Eric George Adolph Erickson (March 13, 1892 – May 19, 1965), nicknamed "Swat", was an American professional baseball pitcher. He played professional baseball for 12 years from 1914 to 1925, including seven years in the major leagues with the New York Giants (1914), Detroit Tigers (1916, 1918–1919), and Washington Senators (1919–1922). He compiled a career win–loss record of 34–57 with a 3.85 earned run average (ERA).

==Early years==
Eric Erickson was born in Vårgårda, Sweden, in 1892. His parents, Selma (née Larson) and Swan Erickson, had emigrated to the United States years earlier, but Eric was born while they were vising their homeland.

==Professional baseball==
Erickson was the second player born in Sweden to play in the major leagues. Erickson was a right-handed pitcher who debuted with the Giants in 1914. Erickson pitched in only one game for the Giants, going five innings and giving up seven runs, though none were earned. In 1916, the Detroit Tigers gave Erickson a second chance, and he played parts of three seasons in Detroit, never having a winning season. He was traded to the Senators in 1919 and had his best seasons there. In 1919, as a teammate of Walter Johnson, Erickson led the American League in strikeouts per nine innings with 5.52, though he also was among the league leaders in hit batsmen and wild pitches. In 1921, Erickson was among the league leaders in ERA (3.62), strikeouts per nine innings (3.57), shutouts (3) and hit batsmen (11).

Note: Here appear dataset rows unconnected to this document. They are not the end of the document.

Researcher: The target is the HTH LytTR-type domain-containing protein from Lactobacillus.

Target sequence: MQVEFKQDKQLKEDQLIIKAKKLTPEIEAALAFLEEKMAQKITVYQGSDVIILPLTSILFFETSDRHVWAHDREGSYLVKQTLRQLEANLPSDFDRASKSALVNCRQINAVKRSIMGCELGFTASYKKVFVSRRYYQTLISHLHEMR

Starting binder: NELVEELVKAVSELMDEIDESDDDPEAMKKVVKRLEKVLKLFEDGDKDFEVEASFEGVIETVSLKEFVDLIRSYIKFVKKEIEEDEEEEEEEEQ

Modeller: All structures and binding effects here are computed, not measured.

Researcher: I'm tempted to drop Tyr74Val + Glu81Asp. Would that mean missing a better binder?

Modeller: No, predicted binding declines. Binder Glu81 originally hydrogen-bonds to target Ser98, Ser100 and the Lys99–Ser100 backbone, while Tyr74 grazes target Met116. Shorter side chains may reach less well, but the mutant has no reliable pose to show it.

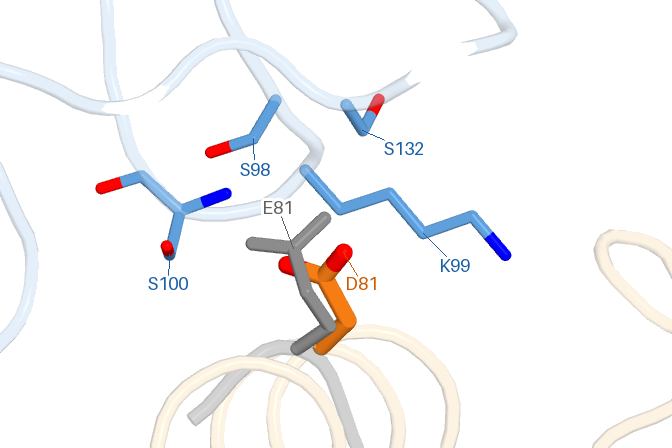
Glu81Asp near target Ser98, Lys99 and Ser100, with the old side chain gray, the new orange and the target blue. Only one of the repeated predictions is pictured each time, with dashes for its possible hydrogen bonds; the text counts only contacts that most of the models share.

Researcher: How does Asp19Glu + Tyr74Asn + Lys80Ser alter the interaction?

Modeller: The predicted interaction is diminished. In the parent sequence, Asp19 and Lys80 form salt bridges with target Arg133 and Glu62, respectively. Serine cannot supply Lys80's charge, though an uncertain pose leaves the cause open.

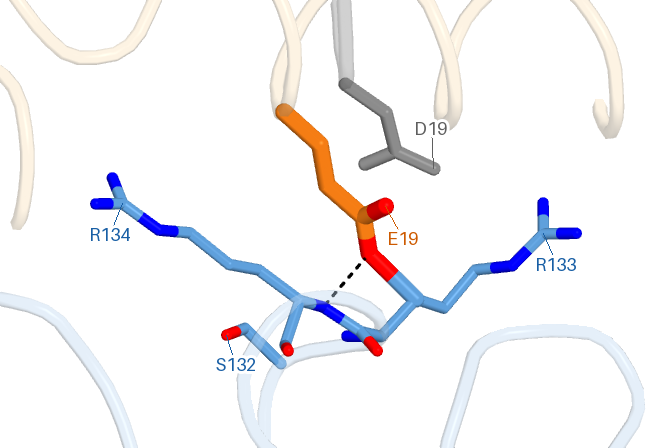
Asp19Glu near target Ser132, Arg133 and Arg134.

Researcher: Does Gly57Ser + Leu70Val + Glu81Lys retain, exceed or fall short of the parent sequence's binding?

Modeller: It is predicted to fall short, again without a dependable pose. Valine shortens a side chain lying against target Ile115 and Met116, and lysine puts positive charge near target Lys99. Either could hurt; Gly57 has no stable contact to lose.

Erickson also pitched for several minor league teams. He led the San Francisco Seals to a Pacific Coast League pennant in 1917 and won the 1917 PCL pitching Triple Crown, winning 31 games with a 1.93 earned run average and 307 strikeouts in 444 innings.

==Later years==
After his days in professional baseball, he worked in the shipping department of a metal company and also ran a farm. He died in 1965 at the age of 73 in Jamestown, New York.